Fieldwork is a key component to Kanouse and Krupar’s project. They are particularly interested in identifying areas where jurisdiction is unclear or where the site is serving several purposes at once. For example, last spring Kanouse visited a former military base on the Upper Mississippi River in northwestern Illinois that is being converted to a wildlife refugee, a process that includes input from the Army, the EPA, and the U.S. Fish and Wildlife Service.

“While severe contamination remains in the refuge–including unexploded ordnance, chemical dumps, asbestos, and soil so laden with TNT it will burn–the refuge has genuine ecological value,” Kanouse wrote in a field report of the visit. “The size, secrecy, and remoteness of military bases often resulted in unintentional habitat preservation. The site is a haven for 47 Illinois endangered and threatened species and contains the largest sand prairie remnant in the state–punctuated by munitions storage bunkers and peppered with TNT.”

And last summer, during their Obermann residency, they visited a privately contracted, operational uranium enrichment plant in Kentucky that simultaneously serves as a state wildlife management area and an asbestos dump. Identifying, mapping, and inventorying these ambiguous sites, as well as collecting the stories of the people who work and live in or nearby the sites, are all parts of their mission.

Exhibit now in Illinois, more sites to follow.

Maps and photos of the site visits were used in a preparatory workbook distributed to all charrette participants prior to the event in Illinois. Sketches and plans from the charrette are central to the exhibition that the pair currently have on display at the University of Illinois’ Figure One Gallery, 116 N. Walnut St. in downtown Champaign. They hope to host another charrette and exhibition in Denver in 2014.

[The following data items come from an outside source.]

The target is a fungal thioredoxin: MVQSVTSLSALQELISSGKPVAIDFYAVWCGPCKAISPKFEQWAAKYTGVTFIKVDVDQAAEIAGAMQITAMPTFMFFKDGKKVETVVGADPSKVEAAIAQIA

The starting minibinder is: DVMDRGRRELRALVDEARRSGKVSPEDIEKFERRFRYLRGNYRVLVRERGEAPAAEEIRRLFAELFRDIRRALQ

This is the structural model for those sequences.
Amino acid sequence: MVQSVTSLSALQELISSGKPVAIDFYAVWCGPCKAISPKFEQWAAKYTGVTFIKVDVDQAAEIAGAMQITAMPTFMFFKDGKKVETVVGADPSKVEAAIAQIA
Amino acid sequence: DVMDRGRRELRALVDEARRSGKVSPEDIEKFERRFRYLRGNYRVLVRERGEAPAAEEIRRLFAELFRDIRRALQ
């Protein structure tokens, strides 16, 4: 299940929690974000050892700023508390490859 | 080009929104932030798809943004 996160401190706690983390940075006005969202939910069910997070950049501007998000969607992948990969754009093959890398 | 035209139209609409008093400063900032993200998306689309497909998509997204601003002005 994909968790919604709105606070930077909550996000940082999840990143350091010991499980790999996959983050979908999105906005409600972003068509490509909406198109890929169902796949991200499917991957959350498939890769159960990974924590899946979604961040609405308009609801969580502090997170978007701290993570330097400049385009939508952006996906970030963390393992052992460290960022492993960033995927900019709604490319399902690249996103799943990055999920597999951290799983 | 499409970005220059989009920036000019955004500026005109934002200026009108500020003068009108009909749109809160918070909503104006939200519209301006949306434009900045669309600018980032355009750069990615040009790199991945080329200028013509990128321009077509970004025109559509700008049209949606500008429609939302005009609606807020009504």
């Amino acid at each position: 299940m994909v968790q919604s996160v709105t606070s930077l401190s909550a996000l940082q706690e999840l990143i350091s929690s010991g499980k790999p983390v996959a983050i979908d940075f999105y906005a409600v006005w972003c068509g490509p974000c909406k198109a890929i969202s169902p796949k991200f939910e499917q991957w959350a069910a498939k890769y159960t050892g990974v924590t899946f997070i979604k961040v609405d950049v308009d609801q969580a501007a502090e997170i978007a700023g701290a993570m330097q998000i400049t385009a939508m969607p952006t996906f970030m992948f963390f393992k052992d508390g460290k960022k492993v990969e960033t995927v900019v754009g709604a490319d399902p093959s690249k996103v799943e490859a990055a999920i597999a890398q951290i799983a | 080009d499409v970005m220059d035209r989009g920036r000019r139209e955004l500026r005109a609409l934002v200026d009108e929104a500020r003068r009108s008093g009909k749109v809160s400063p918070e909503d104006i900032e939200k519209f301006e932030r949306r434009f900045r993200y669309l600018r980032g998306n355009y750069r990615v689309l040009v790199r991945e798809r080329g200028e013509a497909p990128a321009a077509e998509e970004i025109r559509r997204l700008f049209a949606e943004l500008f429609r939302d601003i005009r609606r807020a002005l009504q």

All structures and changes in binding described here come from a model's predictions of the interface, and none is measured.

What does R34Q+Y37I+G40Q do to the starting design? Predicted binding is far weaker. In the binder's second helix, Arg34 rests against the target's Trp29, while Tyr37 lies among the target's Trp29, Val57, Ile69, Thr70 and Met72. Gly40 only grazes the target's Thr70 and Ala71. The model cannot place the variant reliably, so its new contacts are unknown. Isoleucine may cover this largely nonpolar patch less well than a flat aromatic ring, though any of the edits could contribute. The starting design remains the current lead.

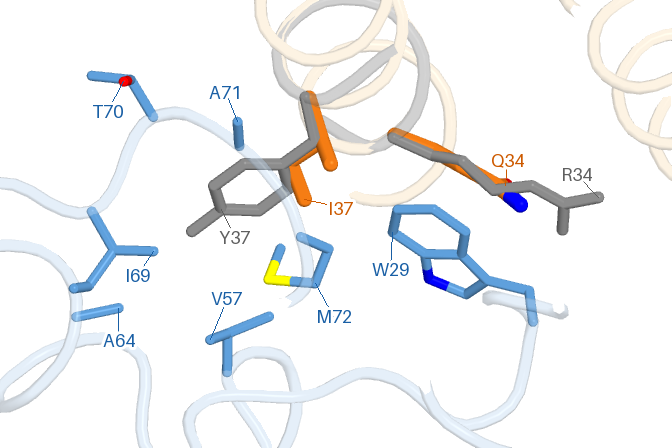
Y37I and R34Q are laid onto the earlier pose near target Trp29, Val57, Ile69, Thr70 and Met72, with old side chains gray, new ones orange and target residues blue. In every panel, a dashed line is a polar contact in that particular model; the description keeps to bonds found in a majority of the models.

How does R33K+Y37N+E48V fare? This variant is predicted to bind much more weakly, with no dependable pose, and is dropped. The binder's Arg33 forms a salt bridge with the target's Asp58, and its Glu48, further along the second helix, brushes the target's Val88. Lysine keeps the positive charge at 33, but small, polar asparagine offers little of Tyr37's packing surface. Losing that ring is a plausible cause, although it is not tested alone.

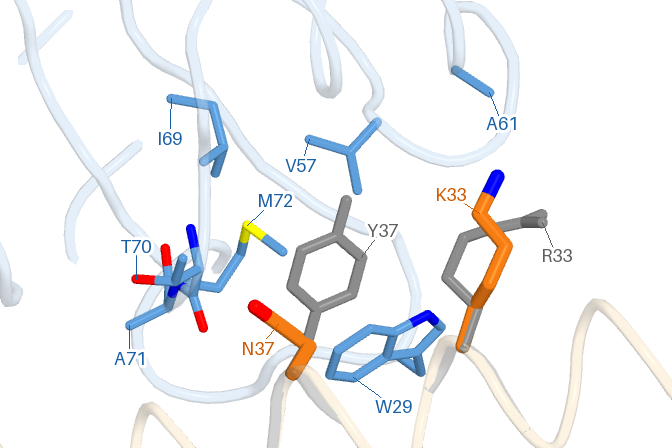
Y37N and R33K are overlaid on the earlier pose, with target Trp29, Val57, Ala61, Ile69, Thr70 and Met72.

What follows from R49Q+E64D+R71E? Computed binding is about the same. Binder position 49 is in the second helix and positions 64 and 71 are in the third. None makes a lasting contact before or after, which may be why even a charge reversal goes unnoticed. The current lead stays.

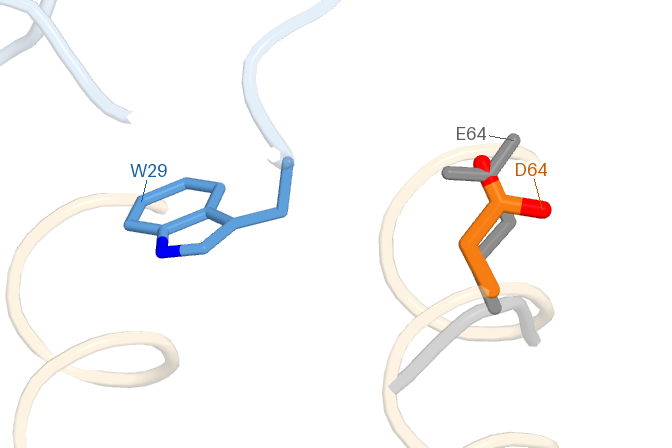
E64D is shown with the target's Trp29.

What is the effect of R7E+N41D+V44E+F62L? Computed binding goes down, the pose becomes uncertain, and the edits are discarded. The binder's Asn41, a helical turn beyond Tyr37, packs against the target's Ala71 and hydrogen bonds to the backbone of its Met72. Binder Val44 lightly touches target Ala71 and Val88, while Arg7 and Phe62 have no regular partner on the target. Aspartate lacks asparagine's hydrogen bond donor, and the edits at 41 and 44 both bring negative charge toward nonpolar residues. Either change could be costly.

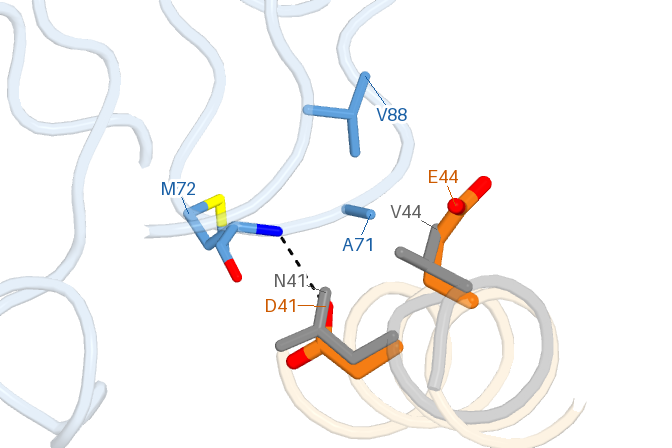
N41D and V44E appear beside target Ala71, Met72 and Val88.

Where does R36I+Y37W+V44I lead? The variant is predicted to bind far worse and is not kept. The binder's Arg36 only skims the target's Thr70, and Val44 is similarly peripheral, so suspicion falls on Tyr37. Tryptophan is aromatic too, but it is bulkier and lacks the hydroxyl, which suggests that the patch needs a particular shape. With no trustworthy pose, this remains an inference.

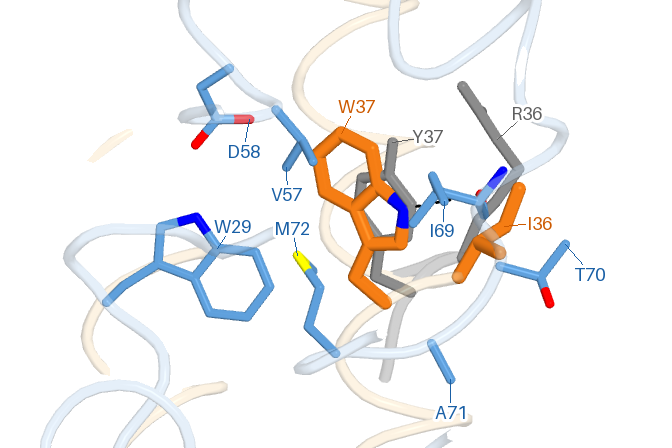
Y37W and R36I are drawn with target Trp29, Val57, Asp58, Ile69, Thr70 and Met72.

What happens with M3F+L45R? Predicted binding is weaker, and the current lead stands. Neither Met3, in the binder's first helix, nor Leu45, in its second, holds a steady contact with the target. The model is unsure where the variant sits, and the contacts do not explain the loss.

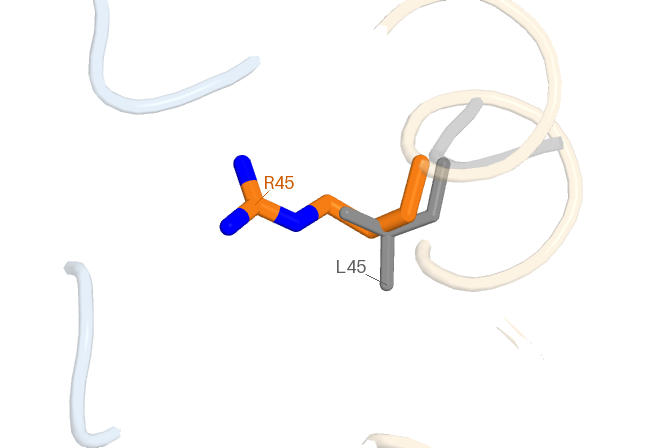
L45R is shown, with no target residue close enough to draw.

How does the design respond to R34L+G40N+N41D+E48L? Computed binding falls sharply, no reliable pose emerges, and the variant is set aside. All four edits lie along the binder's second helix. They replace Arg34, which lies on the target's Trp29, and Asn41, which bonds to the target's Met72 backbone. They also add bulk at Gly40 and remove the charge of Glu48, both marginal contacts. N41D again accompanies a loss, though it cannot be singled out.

“The pilot charrette in Champaign surpassed all our expectations; it was simply one of the most enjoyable and intense days of collaborative creativity and knowledge-sharing that I have ever experienced,” reported Kanouse. “After two years of working with the National TLC Service concept and a year of laying the groundwork for the charrette, the event was exhilarating. We are more committed than ever to bringing this project to other areas of the country where atomic legacies linger on.”